Desafios e oportunidades

Ainda assim, o reconhecimento facial enfrenta obstáculos técnicos e éticos. “As empresas enfrentam dificuldades para garantir que os algoritmos utilizados sejam precisos e livres de discriminação, além de terem que proteger os dados sensíveis. O equilíbrio entre inovação tecnológica e a proteção dos direitos individuais é um dos principais desafios”, comenta Calasans.

Nesse cenário, o papel da Autoridade Nacional de Proteção de Dados (ANPD) é essencial. A ANPD emite orientações específicas para garantir que o tratamento de dados biométricos siga os princípios de segurança, minimização e transparência. “A fiscalização da ANPD é crucial para evitar abusos, mas o avanço rápido da tecnologia impõe novos desafios. A entidade precisa de recursos suficientes para monitorar as práticas e aplicar sanções quando necessário”, destaca.

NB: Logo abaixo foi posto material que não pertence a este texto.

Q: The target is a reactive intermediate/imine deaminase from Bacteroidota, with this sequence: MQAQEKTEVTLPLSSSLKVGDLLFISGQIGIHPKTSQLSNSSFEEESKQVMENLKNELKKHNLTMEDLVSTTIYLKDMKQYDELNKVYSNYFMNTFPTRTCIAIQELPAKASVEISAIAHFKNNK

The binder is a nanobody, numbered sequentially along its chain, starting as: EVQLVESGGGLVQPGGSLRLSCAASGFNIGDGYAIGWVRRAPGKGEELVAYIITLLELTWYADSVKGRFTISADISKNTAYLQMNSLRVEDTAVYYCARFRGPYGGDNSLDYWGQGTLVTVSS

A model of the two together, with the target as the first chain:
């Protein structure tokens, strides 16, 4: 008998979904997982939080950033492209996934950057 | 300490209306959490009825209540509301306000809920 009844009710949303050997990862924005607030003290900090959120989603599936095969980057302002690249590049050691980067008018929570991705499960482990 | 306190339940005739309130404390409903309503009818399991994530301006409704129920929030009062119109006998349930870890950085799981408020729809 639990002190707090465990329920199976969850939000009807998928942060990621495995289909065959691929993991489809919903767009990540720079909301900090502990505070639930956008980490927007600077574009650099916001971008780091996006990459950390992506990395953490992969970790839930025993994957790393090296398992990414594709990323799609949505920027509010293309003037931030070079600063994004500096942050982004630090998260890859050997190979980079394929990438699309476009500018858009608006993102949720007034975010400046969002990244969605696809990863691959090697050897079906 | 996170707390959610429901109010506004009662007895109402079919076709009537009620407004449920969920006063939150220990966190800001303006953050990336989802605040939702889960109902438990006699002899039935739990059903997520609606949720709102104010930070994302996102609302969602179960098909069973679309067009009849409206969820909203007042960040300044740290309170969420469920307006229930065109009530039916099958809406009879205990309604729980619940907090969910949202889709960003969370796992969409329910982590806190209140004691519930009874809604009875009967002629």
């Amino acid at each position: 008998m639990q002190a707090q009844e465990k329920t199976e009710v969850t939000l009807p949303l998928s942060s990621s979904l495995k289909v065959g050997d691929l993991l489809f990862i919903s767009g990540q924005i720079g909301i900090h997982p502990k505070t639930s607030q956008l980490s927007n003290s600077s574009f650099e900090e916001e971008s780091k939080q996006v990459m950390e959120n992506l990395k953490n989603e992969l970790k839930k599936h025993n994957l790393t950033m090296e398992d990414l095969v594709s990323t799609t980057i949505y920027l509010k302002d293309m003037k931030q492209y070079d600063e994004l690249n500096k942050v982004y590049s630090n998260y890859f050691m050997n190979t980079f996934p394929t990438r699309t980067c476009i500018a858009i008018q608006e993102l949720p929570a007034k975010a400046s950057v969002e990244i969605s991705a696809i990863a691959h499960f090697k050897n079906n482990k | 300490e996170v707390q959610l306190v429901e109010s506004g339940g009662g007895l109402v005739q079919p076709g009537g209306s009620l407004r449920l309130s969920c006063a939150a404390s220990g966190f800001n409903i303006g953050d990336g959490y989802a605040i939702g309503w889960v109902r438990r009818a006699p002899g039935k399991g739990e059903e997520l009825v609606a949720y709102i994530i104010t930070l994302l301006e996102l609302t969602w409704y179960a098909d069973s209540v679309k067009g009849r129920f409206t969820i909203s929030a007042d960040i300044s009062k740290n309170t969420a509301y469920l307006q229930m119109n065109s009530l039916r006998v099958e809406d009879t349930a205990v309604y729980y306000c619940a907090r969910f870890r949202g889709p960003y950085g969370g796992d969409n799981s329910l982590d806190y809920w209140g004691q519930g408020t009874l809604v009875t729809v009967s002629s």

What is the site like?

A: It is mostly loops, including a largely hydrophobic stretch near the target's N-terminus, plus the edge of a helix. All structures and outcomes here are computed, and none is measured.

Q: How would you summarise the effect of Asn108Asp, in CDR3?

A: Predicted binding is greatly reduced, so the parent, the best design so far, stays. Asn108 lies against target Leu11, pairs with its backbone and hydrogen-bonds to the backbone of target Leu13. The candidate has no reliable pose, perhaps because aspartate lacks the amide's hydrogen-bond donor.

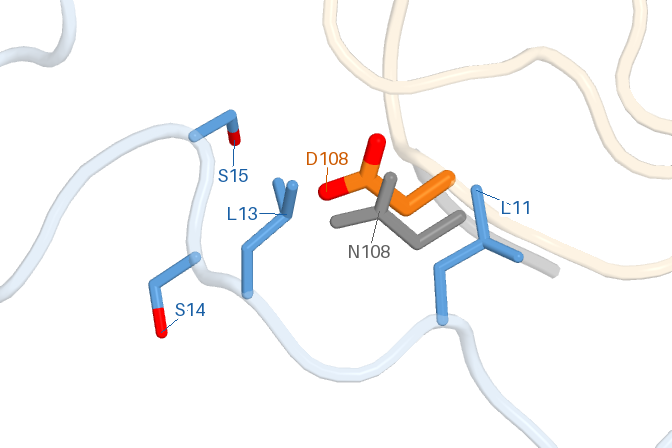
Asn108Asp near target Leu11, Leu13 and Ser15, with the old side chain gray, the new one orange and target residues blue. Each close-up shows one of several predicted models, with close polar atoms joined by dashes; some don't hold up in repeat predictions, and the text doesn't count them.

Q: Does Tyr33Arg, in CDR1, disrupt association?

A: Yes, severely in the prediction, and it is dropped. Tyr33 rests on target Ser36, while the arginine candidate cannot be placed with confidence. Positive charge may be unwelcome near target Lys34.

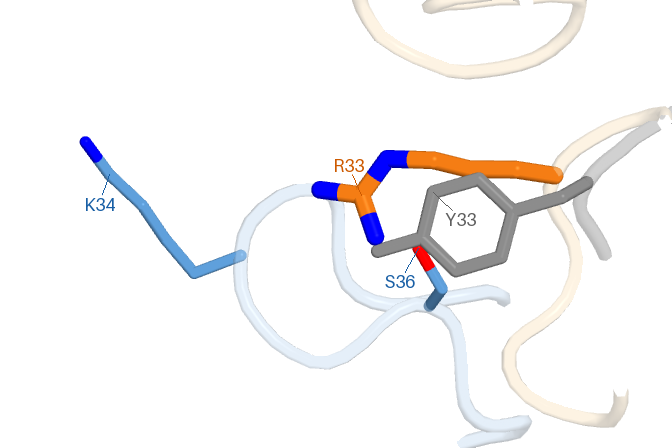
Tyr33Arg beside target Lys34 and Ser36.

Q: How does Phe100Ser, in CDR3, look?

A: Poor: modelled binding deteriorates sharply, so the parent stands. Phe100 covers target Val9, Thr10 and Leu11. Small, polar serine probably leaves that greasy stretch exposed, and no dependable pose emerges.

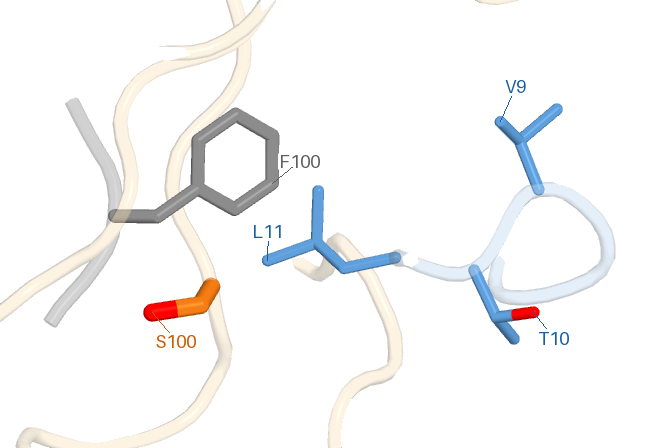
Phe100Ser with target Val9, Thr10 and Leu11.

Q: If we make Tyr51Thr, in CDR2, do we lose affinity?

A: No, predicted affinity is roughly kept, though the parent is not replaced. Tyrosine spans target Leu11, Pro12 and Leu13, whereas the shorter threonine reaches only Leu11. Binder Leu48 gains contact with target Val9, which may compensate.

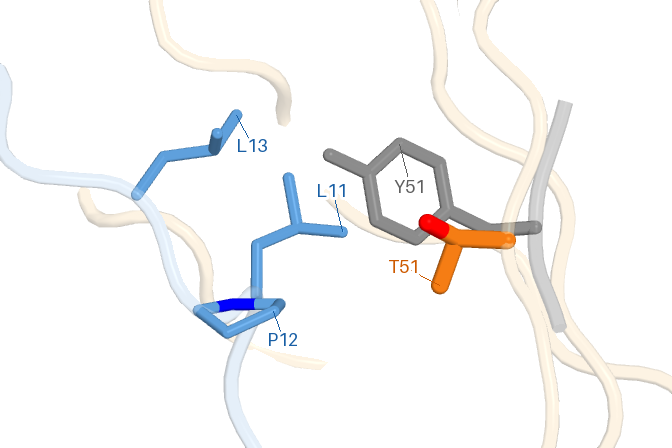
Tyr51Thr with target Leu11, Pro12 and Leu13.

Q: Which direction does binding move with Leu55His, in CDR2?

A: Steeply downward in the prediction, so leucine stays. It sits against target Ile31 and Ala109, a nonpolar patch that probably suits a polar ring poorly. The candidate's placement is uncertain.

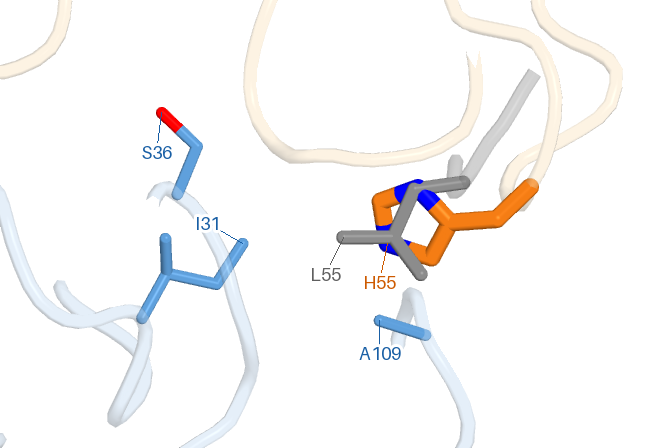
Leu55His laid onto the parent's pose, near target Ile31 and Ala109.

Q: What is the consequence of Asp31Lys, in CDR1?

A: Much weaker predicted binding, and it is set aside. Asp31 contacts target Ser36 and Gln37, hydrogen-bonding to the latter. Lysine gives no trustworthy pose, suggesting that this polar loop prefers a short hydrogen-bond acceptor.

Conforme a LGPD, o consentimento para uso de dados biométricos deve ser livre, informado e explícito. “Isso significa que as pessoas devem ter plena clareza sobre como suas informações serão tratadas. Se o consentimento não for claro ou adequado, ele perde validade, podendo resultar em sanções à empresa e na interrupção do uso dos dados”, explica Calasans.

A legislação brasileira, em conjunto com regulamentações internacionais, busca reduzir os riscos de discriminação e uso indevido dessa tecnologia. “As empresas são obrigadas a realizar avaliações de impacto, identificando e corrigindo possíveis vieses algorítmicos. Uma fiscalização contínua é vital para garantir que a tecnologia não prejudique grupos minoritários ou viole direitos fundamentais”, conclui.